### Given data:
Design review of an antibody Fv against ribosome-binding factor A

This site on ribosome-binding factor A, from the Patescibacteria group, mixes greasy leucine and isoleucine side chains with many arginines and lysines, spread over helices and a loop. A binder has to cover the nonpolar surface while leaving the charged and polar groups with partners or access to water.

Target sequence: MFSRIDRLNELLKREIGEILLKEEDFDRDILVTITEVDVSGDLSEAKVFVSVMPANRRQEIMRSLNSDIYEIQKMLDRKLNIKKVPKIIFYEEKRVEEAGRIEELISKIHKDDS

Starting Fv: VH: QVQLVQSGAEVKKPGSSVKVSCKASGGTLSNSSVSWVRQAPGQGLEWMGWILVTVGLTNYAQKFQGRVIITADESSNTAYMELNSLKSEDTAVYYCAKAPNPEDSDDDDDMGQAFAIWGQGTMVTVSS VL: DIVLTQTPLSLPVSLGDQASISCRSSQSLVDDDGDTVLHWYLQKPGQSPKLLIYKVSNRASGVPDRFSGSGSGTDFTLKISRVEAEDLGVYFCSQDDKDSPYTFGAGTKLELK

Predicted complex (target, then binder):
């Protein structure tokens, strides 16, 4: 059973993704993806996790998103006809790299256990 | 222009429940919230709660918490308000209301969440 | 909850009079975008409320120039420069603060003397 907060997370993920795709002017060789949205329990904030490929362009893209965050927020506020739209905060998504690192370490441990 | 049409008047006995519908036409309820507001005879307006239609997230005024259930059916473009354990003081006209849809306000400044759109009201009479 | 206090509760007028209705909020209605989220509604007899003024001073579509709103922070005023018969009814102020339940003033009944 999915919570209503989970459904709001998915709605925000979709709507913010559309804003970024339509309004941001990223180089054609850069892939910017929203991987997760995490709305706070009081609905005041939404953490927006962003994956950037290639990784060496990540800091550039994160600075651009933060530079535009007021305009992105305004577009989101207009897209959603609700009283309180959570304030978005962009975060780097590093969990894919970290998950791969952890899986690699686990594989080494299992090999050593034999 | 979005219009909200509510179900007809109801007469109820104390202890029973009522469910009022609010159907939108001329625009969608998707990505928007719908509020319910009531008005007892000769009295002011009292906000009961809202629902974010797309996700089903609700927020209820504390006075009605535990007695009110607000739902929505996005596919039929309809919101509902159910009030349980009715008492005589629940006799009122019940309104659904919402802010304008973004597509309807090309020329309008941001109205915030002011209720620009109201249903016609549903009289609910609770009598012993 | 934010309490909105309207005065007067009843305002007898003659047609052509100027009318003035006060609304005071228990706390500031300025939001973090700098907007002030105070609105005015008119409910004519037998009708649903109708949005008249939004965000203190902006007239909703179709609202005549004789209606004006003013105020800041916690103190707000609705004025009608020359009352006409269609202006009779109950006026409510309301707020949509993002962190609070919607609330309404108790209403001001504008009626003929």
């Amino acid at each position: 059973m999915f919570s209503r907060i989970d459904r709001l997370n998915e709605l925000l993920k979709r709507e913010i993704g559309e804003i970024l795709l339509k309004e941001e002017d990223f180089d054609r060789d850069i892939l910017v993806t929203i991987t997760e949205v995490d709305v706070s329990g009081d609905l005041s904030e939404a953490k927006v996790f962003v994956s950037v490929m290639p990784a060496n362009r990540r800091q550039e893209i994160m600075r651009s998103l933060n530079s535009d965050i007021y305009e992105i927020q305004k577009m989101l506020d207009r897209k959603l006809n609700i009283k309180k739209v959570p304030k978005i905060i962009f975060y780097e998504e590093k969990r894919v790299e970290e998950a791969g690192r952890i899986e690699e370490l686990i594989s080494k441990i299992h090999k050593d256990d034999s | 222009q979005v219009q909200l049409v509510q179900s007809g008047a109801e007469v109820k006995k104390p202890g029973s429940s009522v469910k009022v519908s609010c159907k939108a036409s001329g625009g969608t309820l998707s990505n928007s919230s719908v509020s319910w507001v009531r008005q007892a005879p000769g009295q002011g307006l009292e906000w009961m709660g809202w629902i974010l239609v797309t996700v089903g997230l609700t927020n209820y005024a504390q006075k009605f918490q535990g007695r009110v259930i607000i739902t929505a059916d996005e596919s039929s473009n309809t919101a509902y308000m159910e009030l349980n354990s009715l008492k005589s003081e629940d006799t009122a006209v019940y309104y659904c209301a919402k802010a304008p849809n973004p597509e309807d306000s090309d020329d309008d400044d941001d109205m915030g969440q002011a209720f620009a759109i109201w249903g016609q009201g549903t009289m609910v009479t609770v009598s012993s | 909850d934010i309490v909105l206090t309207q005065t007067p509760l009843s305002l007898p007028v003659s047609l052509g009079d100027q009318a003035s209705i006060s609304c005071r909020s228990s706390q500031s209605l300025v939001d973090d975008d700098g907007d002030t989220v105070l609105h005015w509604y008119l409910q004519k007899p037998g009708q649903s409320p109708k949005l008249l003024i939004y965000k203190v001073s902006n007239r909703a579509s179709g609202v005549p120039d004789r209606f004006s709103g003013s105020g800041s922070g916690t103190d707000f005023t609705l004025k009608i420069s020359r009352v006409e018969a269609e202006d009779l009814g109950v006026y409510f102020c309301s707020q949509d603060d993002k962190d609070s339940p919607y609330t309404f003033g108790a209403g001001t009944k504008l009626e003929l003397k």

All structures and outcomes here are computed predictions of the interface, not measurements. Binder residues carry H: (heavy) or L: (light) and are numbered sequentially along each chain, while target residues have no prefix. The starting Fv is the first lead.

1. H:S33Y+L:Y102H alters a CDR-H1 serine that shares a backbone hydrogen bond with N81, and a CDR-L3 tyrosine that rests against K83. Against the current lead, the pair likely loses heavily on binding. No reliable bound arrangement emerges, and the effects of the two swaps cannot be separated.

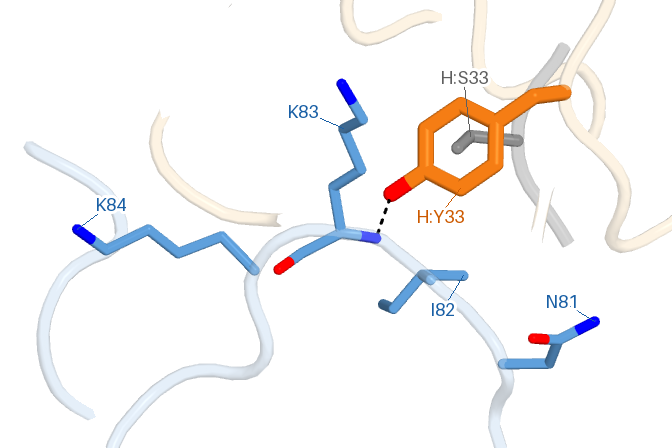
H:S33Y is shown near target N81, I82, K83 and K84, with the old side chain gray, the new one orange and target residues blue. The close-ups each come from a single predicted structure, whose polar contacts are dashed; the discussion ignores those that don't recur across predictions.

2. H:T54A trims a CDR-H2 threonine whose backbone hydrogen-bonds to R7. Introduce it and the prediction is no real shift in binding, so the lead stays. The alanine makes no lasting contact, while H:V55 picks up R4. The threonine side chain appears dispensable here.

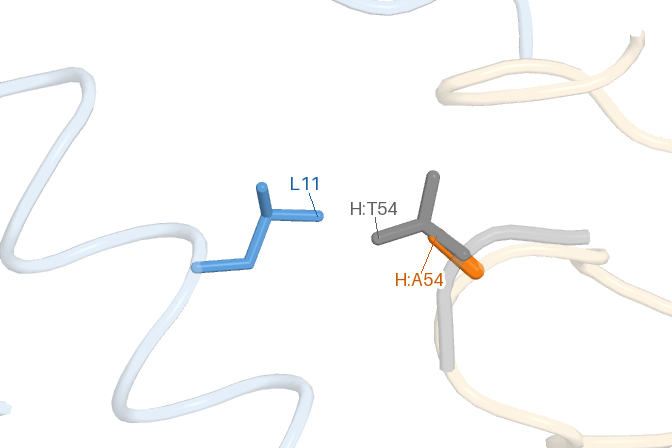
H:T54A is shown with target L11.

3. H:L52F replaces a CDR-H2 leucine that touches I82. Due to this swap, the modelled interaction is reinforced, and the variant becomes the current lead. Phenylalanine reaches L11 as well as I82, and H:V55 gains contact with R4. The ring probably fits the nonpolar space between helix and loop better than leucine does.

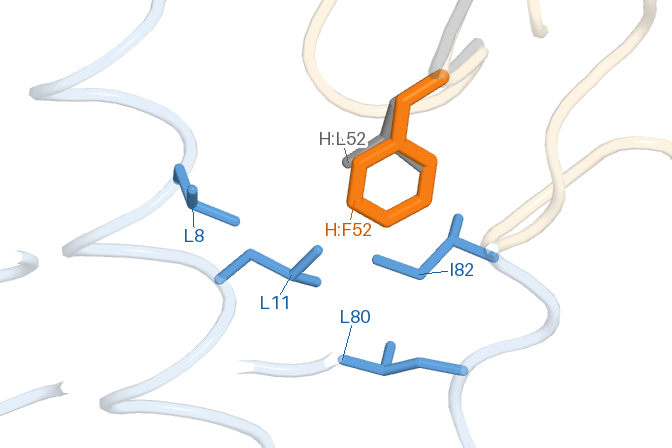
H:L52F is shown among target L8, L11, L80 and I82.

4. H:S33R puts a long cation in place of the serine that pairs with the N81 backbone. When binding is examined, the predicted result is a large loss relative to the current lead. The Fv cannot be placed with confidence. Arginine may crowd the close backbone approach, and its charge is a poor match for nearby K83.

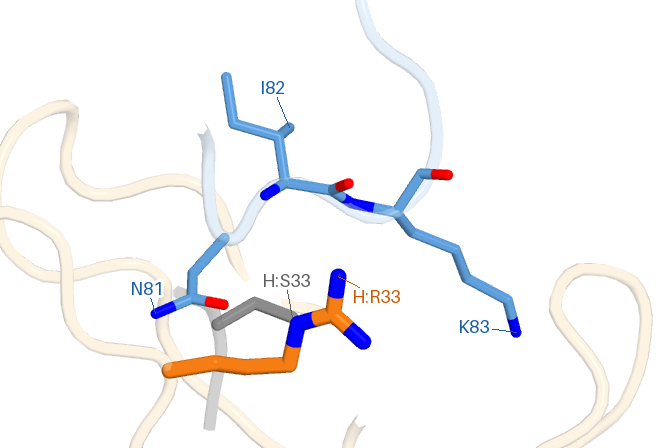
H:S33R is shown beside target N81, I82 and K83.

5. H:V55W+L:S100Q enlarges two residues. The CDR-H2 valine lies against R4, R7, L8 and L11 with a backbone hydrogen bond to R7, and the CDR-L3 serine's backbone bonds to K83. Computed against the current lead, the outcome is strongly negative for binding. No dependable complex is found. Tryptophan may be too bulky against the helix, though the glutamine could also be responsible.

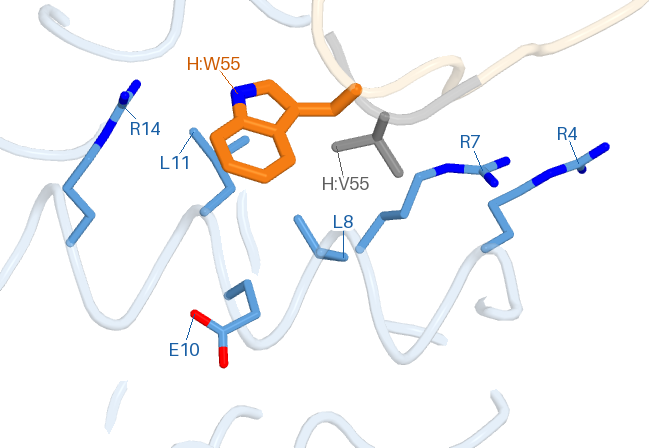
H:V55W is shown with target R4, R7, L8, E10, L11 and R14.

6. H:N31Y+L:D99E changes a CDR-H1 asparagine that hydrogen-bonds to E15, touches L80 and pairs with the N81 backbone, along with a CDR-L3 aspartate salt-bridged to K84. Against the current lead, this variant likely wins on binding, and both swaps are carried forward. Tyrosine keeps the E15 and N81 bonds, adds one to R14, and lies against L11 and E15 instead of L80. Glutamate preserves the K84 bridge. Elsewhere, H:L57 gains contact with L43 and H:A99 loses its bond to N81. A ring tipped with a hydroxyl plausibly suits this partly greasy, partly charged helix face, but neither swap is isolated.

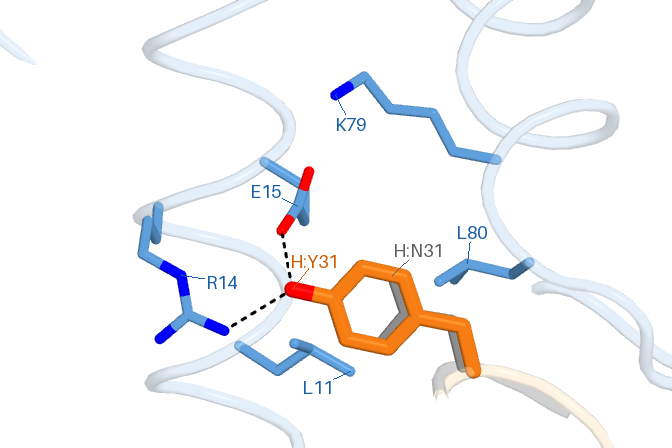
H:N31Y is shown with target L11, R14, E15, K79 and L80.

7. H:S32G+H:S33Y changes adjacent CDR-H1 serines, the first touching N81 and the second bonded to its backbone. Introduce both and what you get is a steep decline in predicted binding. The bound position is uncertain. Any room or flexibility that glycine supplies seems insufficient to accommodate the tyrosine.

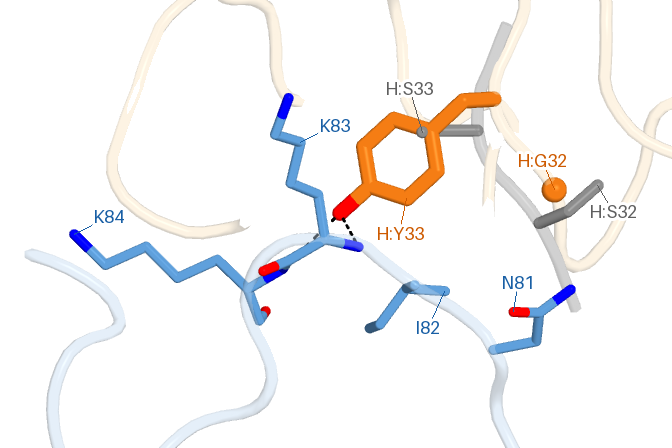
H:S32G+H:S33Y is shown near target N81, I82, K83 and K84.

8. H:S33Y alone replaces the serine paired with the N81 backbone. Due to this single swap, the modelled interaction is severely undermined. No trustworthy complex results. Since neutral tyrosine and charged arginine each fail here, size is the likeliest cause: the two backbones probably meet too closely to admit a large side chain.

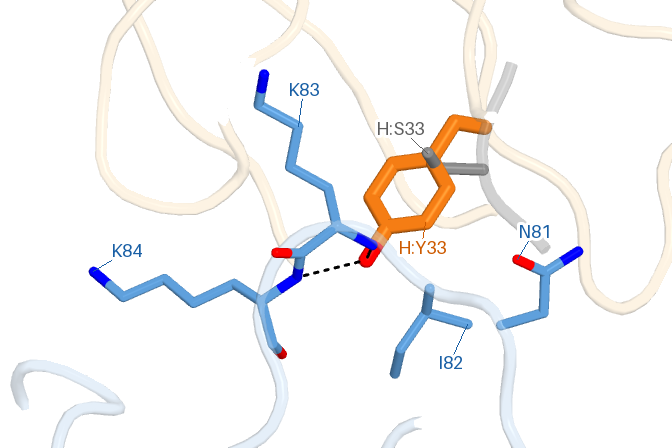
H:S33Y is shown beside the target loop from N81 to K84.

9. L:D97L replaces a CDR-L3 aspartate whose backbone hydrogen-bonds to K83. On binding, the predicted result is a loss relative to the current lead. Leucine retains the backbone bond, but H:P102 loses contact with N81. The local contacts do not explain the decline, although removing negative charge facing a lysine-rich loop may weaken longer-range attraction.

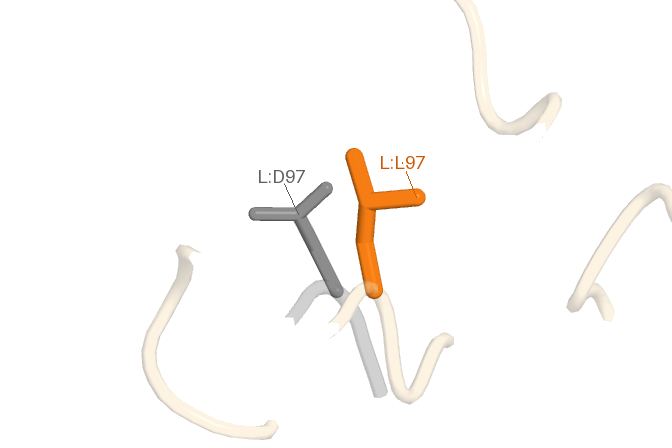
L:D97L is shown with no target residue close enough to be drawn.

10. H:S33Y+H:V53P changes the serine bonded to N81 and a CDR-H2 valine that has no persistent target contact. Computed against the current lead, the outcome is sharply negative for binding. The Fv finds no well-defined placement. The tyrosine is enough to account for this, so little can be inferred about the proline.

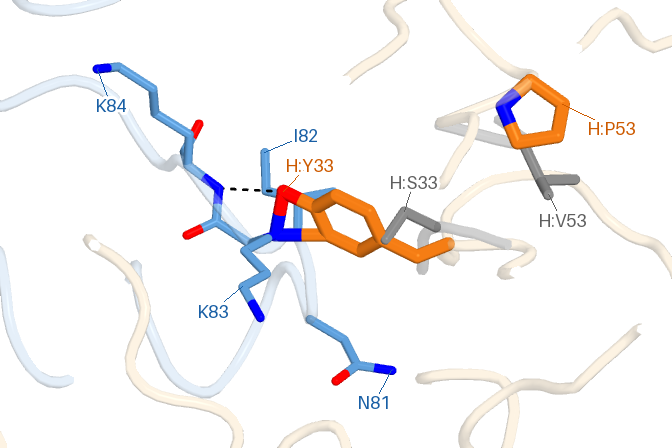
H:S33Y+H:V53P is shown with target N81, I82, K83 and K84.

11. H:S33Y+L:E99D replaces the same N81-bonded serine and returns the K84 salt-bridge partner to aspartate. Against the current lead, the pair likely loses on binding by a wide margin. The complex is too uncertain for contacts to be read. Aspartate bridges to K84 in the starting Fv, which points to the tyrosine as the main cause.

### Exercise objective:
Copy out, from the data above, each line where the string "enough" is present.

### Solution to the exercise:
L:D97L is shown with no target residue close enough to be drawn.
10. H:S33Y+H:V53P changes the serine bonded to N81 and a CDR-H2 valine that has no persistent target contact. Computed against the current lead, the outcome is sharply negative for binding. The Fv finds no well-defined placement. The tyrosine is enough to account for this, so little can be inferred about the proline.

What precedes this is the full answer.